* Your task
Will you return, word for word, only the lines from the top of the data below down to and including the one with "The two are"?

* Excerpted records
_ _ _ _ _
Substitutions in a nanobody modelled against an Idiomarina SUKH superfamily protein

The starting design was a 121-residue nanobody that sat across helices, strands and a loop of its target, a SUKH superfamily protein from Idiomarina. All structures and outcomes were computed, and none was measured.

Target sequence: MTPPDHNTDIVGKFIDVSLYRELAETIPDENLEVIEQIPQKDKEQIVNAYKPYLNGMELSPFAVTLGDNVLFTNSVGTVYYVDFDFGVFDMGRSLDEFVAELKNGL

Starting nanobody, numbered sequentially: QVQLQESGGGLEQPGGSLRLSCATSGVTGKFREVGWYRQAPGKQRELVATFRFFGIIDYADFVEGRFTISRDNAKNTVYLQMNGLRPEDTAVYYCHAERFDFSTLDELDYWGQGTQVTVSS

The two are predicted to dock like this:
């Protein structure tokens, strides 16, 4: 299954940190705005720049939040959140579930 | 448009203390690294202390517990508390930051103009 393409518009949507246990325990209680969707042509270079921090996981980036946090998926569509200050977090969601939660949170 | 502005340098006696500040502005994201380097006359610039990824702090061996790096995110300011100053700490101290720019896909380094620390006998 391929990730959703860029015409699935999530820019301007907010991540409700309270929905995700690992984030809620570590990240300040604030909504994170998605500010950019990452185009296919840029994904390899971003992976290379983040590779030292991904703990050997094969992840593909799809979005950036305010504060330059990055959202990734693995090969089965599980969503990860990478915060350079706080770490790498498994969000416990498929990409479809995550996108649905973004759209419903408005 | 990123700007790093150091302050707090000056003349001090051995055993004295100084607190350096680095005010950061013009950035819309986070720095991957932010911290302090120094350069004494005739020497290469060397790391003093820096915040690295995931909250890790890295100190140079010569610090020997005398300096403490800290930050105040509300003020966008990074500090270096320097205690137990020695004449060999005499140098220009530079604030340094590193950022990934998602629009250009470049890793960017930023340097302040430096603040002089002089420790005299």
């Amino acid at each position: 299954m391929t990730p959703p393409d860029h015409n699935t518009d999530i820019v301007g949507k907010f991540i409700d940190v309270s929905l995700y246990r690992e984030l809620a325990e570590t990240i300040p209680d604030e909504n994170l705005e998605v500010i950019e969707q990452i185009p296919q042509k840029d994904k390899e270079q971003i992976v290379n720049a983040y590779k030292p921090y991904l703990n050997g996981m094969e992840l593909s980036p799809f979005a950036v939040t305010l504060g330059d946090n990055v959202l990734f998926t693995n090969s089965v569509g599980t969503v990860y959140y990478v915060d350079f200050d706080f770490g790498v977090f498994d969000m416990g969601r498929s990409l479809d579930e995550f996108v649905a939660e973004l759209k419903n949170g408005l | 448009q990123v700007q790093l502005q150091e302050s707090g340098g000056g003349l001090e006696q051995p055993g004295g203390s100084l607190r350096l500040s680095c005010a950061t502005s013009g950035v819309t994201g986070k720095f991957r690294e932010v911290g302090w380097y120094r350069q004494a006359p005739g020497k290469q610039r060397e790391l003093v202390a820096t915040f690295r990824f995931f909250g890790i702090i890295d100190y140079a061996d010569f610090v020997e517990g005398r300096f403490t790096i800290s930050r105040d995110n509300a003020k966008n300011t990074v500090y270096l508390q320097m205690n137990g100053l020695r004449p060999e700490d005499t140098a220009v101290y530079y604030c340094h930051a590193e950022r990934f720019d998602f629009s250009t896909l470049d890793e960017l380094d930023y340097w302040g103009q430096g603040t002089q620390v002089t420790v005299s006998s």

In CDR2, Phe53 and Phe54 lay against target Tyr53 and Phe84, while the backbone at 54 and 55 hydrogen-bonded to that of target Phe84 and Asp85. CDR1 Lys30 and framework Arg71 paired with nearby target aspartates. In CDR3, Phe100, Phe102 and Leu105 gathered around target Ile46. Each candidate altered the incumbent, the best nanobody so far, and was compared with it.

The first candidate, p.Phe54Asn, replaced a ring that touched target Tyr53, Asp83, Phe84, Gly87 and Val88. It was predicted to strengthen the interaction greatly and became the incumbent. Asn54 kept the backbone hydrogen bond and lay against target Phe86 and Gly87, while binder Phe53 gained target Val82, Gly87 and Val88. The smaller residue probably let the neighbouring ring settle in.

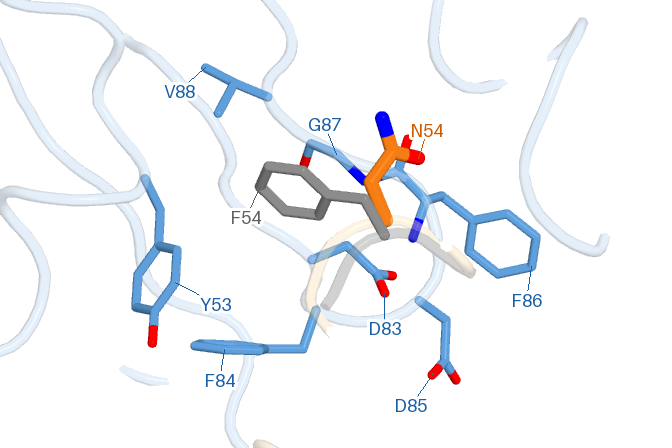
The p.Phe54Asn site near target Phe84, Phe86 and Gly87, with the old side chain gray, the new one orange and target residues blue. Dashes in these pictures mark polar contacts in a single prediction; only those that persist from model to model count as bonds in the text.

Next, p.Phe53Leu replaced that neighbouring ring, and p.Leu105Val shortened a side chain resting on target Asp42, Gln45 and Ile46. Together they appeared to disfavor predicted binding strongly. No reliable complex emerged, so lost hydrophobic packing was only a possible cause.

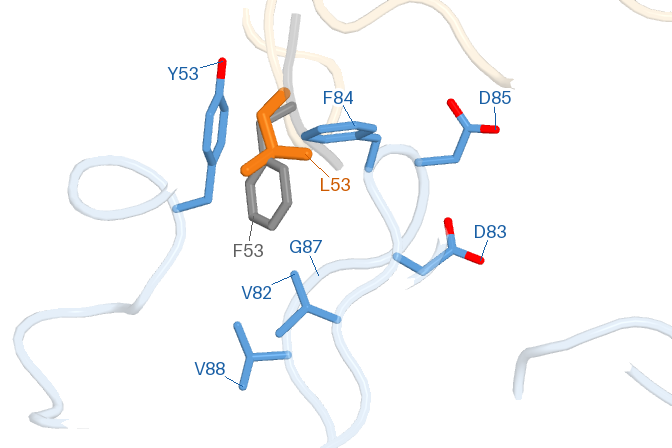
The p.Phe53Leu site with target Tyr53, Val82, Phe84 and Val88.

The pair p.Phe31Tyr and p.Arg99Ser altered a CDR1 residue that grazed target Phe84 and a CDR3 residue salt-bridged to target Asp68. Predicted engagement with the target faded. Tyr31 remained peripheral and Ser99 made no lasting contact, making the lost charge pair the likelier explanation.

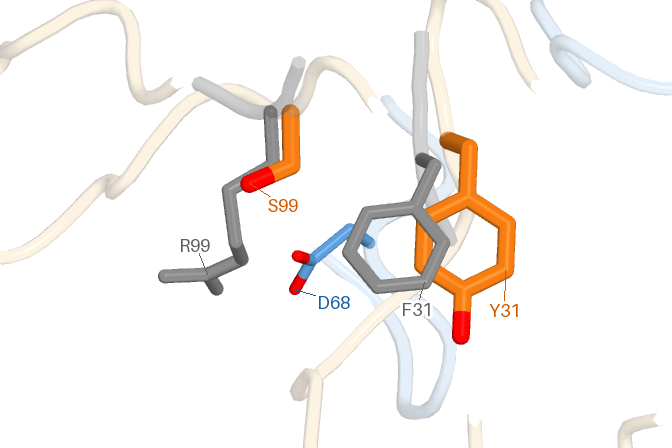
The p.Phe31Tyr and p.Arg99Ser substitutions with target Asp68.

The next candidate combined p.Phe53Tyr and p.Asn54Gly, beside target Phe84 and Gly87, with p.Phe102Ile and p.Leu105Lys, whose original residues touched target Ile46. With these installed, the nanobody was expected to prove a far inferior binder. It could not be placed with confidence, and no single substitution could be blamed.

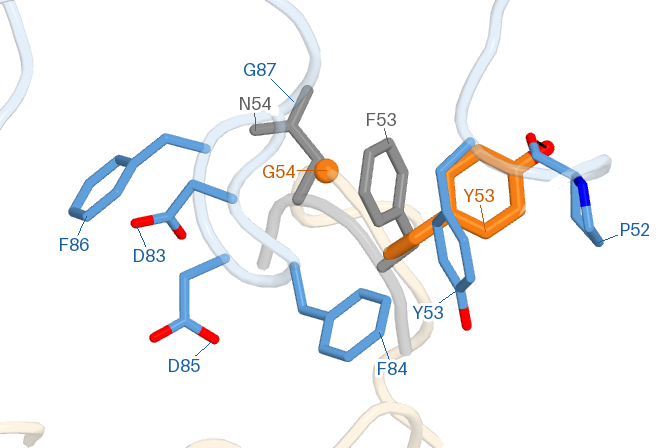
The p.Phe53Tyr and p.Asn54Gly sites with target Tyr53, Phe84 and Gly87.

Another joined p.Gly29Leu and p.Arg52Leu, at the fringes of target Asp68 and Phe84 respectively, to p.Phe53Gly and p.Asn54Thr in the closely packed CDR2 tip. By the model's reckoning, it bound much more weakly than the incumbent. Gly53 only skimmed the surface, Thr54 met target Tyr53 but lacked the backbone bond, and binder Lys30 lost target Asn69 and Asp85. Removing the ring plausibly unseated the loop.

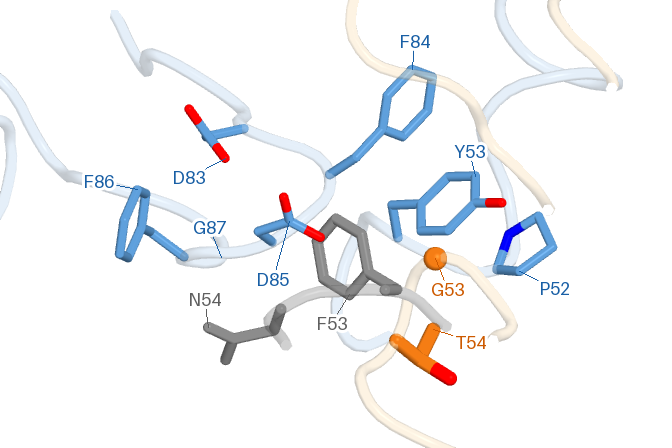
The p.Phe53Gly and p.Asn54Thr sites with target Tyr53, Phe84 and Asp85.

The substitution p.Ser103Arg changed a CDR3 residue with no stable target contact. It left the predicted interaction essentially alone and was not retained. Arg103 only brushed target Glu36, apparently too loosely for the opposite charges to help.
_ _ _ _ _
* Solved problem
Substitutions in a nanobody modelled against an Idiomarina SUKH superfamily protein

The starting design was a 121-residue nanobody that sat across helices, strands and a loop of its target, a SUKH superfamily protein from Idiomarina. All structures and outcomes were computed, and none was measured.

Target sequence: MTPPDHNTDIVGKFIDVSLYRELAETIPDENLEVIEQIPQKDKEQIVNAYKPYLNGMELSPFAVTLGDNVLFTNSVGTVYYVDFDFGVFDMGRSLDEFVAELKNGL

Starting nanobody, numbered sequentially: QVQLQESGGGLEQPGGSLRLSCATSGVTGKFREVGWYRQAPGKQRELVATFRFFGIIDYADFVEGRFTISRDNAKNTVYLQMNGLRPEDTAVYYCHAERFDFSTLDELDYWGQGTQVTVSS

The two are predicted to dock like this:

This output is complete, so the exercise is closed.